PROBLEM TO SOLVE:
The material below holds pictures, which are to be left out; copy exactly the lines from the one with "Biochemist: How does R23→K fare?" through the one with "Biochemist: And I15→G?".

TASK MATERIAL:
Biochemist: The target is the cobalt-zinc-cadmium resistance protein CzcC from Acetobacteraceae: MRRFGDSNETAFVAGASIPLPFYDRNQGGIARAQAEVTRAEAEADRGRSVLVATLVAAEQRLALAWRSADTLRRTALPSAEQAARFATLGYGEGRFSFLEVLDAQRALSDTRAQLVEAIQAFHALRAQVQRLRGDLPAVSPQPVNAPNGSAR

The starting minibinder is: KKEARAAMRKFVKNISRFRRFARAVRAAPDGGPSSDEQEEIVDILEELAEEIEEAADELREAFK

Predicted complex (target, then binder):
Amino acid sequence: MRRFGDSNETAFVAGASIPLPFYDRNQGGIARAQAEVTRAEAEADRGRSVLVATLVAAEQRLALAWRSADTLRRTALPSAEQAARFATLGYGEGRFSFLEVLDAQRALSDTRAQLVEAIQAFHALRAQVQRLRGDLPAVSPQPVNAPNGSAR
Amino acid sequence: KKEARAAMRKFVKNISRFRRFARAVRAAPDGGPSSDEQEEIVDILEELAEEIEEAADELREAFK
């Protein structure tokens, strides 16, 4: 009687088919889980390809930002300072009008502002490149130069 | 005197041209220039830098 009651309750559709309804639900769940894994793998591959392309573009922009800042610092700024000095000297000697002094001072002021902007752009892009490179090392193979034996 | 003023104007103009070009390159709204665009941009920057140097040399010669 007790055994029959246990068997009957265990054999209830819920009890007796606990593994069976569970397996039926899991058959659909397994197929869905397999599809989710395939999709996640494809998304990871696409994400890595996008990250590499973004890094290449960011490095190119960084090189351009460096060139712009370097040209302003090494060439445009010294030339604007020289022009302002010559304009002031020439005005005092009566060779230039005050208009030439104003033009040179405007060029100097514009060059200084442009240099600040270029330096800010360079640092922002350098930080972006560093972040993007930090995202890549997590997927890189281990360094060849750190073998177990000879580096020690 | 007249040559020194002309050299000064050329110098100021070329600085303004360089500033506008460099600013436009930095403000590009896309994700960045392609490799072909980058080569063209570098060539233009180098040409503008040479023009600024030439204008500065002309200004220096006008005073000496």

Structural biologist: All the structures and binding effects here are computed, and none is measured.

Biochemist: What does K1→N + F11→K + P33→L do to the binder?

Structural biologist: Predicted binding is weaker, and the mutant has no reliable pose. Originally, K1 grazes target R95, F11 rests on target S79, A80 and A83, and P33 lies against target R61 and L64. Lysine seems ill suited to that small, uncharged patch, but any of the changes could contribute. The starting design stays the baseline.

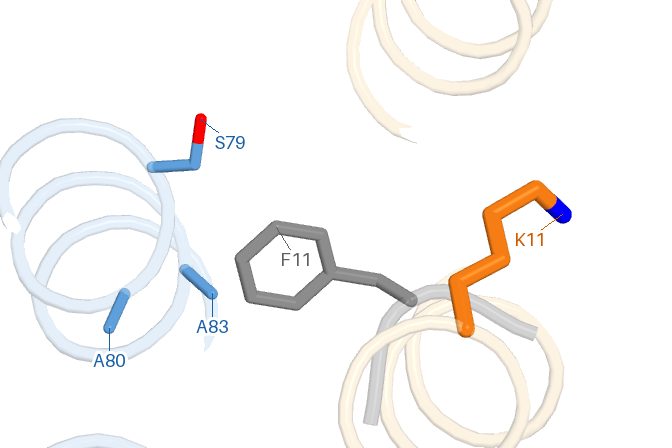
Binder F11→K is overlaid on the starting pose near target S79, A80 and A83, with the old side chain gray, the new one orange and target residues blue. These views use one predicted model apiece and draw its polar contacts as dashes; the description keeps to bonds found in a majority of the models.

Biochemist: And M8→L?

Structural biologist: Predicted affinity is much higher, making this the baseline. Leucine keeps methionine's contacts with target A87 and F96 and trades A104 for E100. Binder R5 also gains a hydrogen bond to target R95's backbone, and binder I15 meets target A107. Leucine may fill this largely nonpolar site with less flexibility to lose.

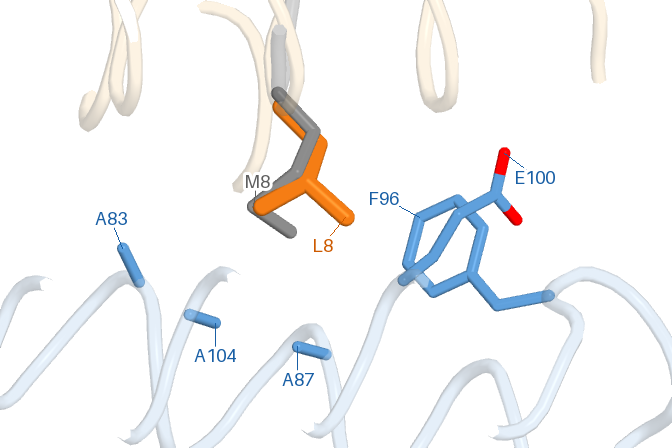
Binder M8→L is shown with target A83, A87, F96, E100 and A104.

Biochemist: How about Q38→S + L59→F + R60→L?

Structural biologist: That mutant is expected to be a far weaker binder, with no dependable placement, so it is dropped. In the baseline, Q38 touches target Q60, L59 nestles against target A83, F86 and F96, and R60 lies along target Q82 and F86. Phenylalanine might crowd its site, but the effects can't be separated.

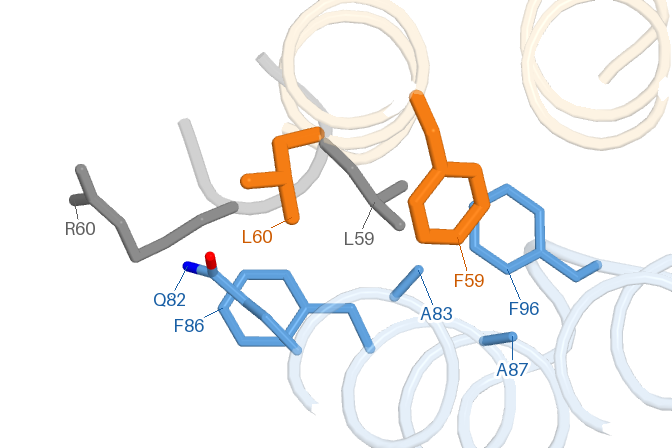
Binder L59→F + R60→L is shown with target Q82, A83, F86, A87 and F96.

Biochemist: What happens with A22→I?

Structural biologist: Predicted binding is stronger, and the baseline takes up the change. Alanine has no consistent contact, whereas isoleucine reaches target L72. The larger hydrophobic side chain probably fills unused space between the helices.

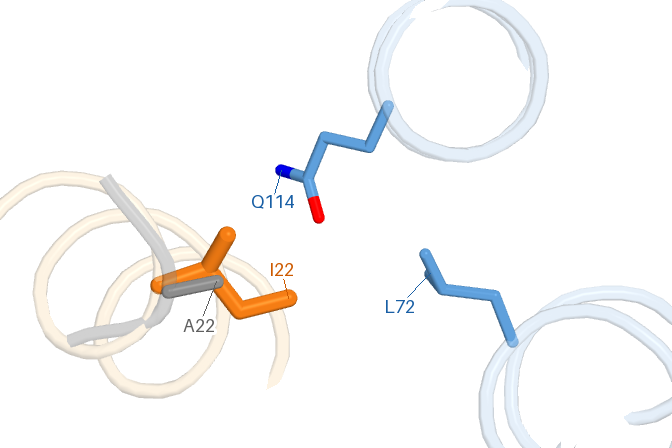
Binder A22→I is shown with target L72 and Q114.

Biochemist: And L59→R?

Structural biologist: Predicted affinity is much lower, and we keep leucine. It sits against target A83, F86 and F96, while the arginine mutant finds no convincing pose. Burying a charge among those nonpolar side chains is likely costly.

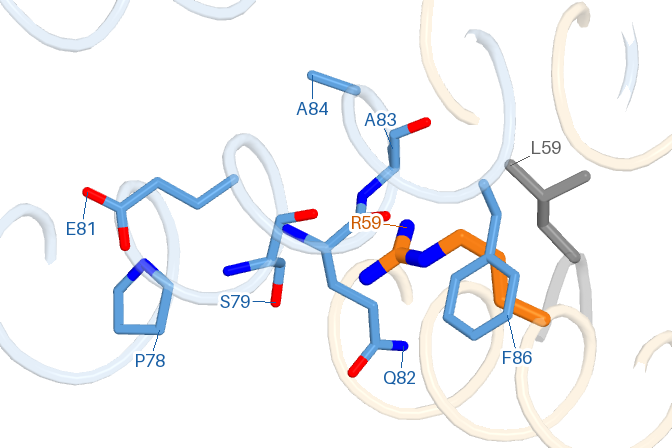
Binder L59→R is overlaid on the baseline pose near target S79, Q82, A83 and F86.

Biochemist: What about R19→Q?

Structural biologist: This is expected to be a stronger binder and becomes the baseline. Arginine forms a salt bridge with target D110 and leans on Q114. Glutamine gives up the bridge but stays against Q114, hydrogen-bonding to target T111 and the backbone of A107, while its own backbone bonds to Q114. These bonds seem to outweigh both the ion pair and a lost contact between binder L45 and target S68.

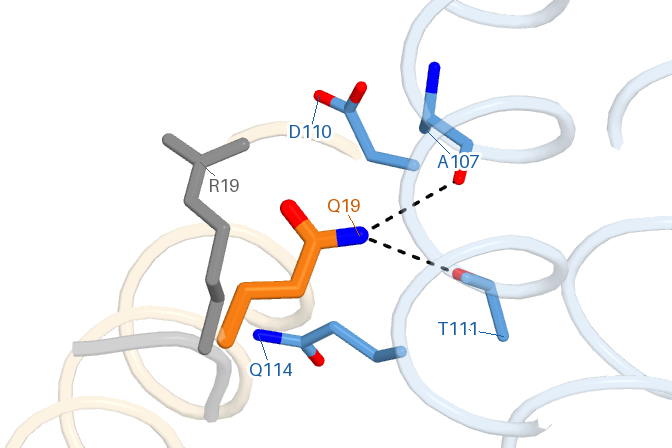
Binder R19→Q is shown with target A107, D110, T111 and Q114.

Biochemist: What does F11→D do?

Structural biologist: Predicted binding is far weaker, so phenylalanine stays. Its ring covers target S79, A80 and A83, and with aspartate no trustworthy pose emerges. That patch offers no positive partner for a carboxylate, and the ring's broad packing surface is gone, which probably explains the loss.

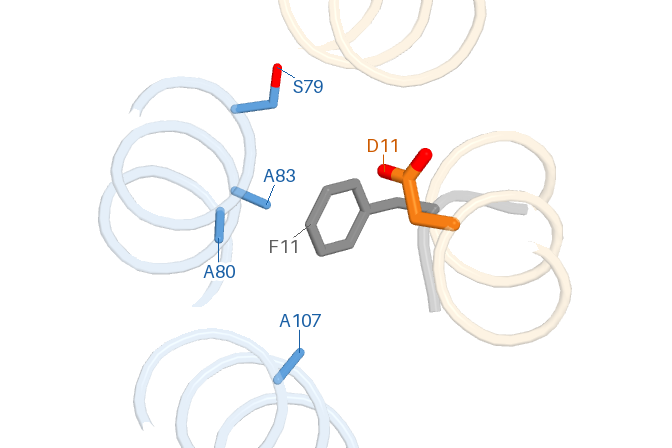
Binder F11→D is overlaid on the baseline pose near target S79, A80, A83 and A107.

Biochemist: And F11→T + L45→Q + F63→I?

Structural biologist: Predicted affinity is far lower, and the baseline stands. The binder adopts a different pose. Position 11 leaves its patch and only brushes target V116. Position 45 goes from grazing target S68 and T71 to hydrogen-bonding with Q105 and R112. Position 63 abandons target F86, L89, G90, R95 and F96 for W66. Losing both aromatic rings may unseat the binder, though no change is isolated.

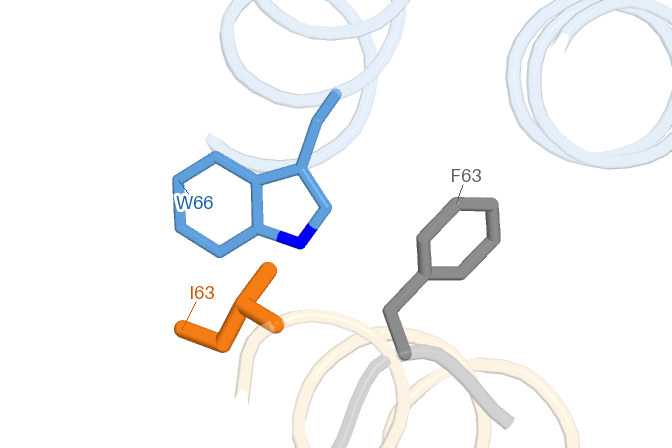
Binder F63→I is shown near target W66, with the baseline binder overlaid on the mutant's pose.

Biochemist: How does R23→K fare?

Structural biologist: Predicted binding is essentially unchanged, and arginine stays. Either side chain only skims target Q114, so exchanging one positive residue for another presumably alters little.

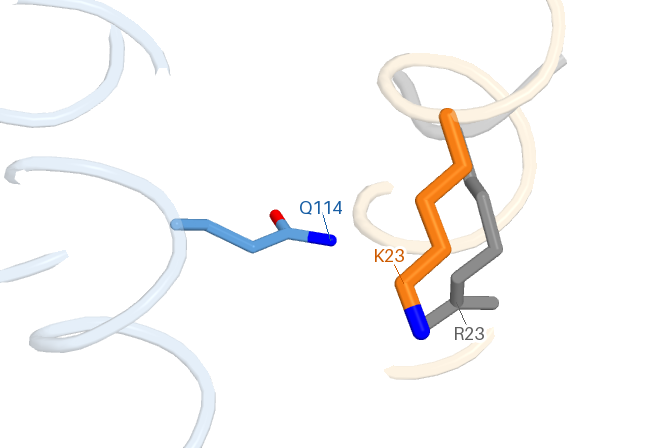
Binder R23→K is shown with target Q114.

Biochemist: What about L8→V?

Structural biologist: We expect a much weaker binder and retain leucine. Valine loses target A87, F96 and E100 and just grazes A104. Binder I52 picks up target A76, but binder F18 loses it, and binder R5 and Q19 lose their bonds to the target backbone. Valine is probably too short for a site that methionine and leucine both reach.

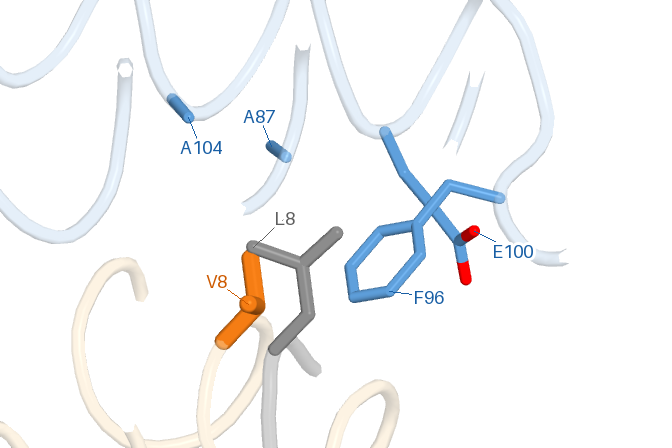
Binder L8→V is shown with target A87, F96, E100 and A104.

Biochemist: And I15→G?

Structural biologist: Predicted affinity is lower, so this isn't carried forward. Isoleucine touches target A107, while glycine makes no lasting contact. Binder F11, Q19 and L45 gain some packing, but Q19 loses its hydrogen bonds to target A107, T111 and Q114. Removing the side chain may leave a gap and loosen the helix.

ANSWER AREA:
Biochemist: How does R23→K fare?

Structural biologist: Predicted binding is essentially unchanged, and arginine stays. Either side chain only skims target Q114, so exchanging one positive residue for another presumably alters little.

Binder R23→K is shown with target Q114.

Biochemist: What about L8→V?

Structural biologist: We expect a much weaker binder and retain leucine. Valine loses target A87, F96 and E100 and just grazes A104. Binder I52 picks up target A76, but binder F18 loses it, and binder R5 and Q19 lose their bonds to the target backbone. Valine is probably too short for a site that methionine and leucine both reach.

Binder L8→V is shown with target A87, F96, E100 and A104.

Biochemist: And I15→G?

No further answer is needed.